3.控制变量。基于现有文献,控制变量包括:省委书记年龄、省委书记任期、地级市市委书记年龄、市委书记任期、地级市上年人均GDP、地级市上年GDP增长率、地级市第二产业GDP占比和地级市第三产业GDP占比。此外,本文还引入书记年龄二次项,因为其与晋升激励具有非线性关系。本文还引入县域面积、县域城镇人口占比、县域年降雨量和省级CPI等影响基层“三保”成本的控制变量,同时引入县级上年GDP增长率。
本文旨在考察经济增长目标设定对基层“三保”支出的影响及其内在机制。为此,本文首先考察经济增长目标设定对基层“三保”支出的影响;其次,本文从经济增长目标设定对科技、金融和产业发展投入的影响,以及经济增长目标的提高是否促进财政支出对经济增长激励作用两个维度,考察经济增长目标设定影响基层“三保”支出的作用路径。鉴于经济增长目标可能存在的内生性问题,本文采取了双向固定效应模型,并控制了决定地级市经济增长目标的一系列因素。
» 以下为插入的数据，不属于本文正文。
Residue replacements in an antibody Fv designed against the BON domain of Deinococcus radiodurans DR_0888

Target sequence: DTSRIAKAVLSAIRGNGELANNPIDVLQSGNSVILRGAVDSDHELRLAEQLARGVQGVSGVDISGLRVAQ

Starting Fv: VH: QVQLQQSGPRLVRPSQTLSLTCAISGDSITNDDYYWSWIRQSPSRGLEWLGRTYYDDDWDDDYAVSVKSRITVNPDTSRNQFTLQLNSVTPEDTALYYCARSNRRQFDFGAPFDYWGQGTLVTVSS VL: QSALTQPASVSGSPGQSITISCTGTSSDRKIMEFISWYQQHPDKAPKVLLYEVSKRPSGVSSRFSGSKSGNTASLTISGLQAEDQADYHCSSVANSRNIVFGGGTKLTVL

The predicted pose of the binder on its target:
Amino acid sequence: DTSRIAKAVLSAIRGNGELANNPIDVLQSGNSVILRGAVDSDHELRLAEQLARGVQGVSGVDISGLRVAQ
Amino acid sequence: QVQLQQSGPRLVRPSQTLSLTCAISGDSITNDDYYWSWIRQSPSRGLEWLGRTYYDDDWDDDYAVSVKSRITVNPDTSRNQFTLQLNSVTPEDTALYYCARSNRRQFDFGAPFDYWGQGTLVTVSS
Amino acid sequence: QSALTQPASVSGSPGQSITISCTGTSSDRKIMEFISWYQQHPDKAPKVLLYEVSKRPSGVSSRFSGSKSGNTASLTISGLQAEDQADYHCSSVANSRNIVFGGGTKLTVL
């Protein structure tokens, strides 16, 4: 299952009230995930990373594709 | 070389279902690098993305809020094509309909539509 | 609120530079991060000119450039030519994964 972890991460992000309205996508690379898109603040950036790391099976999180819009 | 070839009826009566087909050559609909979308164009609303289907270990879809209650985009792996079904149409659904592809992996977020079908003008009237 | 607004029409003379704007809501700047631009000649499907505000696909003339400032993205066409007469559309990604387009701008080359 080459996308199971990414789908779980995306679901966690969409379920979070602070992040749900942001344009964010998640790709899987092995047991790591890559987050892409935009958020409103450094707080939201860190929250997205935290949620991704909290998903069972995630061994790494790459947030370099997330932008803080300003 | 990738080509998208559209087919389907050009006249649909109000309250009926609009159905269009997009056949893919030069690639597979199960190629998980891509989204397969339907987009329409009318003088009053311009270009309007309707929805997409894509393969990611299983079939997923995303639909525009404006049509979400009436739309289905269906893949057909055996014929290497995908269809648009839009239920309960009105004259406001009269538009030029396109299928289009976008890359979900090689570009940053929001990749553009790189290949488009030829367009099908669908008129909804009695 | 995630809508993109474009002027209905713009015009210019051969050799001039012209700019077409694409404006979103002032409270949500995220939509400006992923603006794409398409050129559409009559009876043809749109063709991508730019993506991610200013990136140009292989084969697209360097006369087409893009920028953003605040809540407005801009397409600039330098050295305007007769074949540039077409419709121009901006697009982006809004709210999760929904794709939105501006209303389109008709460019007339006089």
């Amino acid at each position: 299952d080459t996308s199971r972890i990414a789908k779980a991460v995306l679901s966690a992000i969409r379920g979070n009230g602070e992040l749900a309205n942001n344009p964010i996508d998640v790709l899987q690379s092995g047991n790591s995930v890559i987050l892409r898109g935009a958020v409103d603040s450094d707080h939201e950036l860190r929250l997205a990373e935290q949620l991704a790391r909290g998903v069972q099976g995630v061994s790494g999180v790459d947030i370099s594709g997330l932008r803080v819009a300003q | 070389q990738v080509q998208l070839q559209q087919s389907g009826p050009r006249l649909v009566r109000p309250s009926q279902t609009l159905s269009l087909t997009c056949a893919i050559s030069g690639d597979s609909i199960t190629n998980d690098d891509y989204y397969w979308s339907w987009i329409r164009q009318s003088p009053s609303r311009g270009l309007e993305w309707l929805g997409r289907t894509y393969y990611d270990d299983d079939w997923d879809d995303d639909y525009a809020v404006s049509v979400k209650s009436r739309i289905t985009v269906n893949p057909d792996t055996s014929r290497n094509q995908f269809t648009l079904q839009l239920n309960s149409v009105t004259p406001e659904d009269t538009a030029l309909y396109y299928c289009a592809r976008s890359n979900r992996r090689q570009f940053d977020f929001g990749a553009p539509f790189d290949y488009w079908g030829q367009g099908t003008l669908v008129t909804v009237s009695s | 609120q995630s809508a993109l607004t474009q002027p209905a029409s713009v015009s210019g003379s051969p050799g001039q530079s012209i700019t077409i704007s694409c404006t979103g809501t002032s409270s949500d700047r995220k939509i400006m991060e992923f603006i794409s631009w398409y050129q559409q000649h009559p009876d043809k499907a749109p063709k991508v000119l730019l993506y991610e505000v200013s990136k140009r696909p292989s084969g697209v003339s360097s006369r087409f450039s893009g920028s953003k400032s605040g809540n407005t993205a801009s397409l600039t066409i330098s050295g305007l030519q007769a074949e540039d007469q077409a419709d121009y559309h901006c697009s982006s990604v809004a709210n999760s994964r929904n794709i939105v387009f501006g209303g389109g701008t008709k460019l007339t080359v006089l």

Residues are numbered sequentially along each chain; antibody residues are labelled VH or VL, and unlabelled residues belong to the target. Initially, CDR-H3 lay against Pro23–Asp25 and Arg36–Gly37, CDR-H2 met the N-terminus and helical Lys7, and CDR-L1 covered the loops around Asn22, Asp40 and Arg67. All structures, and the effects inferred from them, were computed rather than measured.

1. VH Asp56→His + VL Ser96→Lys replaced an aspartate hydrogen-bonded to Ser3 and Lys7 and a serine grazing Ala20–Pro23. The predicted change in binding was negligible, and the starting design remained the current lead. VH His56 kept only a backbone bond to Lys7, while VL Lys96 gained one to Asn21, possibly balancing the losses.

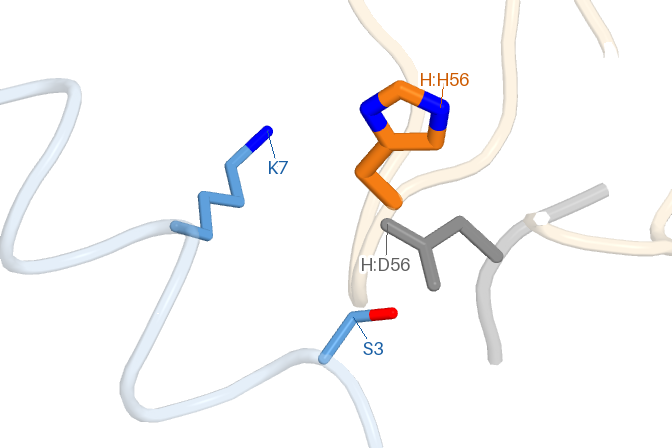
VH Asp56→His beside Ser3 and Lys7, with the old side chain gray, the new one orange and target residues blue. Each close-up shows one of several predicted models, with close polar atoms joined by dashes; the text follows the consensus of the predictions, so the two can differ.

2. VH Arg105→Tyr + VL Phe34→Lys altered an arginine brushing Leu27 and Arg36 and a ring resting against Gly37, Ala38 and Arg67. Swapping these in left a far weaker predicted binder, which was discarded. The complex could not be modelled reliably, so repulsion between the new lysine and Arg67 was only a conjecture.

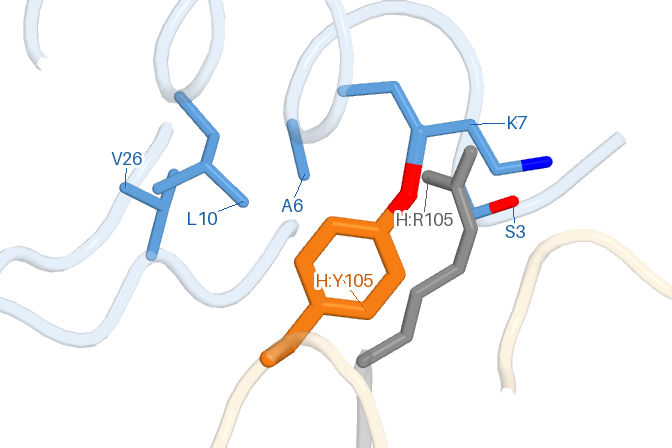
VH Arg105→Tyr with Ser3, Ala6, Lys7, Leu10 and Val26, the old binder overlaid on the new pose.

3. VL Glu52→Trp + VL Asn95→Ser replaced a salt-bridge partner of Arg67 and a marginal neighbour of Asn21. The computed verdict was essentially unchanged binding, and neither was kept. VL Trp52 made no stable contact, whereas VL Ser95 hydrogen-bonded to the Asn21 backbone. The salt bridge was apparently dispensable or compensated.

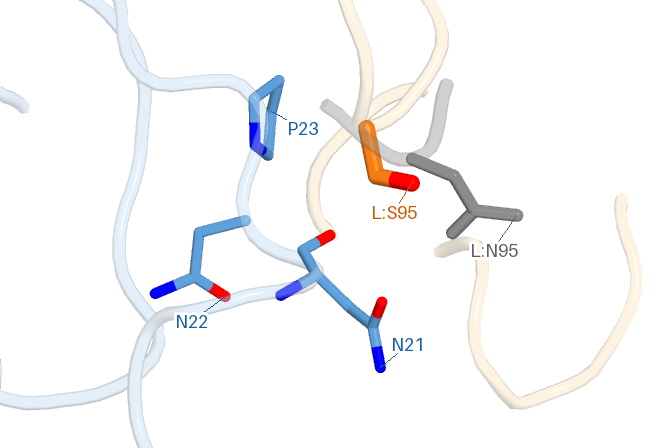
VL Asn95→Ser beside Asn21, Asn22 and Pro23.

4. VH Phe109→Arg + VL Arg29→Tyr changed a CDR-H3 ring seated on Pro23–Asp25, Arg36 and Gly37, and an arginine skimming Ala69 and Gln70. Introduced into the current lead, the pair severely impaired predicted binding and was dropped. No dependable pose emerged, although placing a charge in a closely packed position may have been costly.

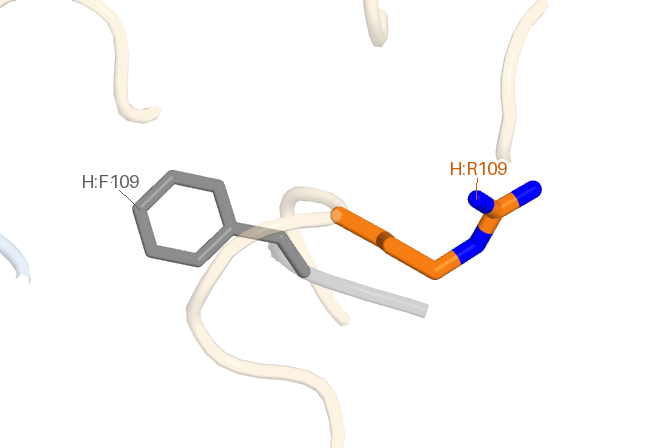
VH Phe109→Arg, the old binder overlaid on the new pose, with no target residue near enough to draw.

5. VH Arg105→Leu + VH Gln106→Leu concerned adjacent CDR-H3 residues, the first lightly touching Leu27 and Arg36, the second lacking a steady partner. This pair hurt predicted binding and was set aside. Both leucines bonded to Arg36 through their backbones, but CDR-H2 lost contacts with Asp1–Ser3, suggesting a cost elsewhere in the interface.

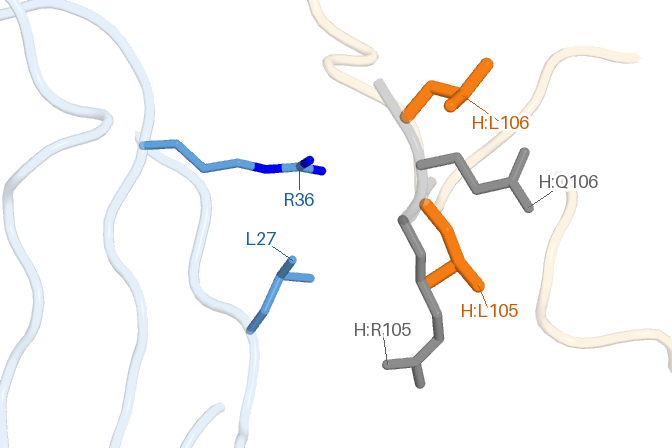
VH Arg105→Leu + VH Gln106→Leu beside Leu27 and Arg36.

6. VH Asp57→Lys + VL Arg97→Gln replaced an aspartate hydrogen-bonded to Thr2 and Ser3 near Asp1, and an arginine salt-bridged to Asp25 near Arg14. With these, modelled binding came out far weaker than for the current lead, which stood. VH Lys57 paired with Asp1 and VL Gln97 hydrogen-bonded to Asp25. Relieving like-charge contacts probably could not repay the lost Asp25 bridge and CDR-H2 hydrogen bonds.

经济增长目标的决定因素可归纳如下。第一,国内外形势和经济发展趋势。第二,地方经济发展情况。第三,地区经济排名和晋升竞争。估计结果显示,市委书记的年龄和任期对地级市经济增长目标无显著影响。这表明,市委书记的晋升激励并不决定地级市经济增长目标。与之不同的是,省委书记的晋升激励会显著影响地级市经济增长目标的设定。实际上,在中央经济工作会议召开阶段,主要是省委书记向中央政治局汇报第二年的经济增长目标。这意味着省委书记是联通中央和地方的关键环节,既需要保证经济增速来提高自己晋升的可能性,又可以向下压任务。相反,市委书记无法决定经济增长目标的设定。此外,地级市往年的经济增长率和当年的产业结构也会影响其经济增长目标设定。由此表明,经济增长目标的设定不仅有来自上级政府的压力,也会受到本地实际经济发展状况的影响。为此,一方面,本文将控制双向固定效应,以消除经济增长目标和经济增长率的年际惯性,以及缓解部分地区特征变量遗漏所造成的内生性问题。另一方面,本文将同时影响地区经济增长目标设定和经济增长率的因素引入模型进行估计,以消除官员晋升激励和本地经济特征所造成的影响。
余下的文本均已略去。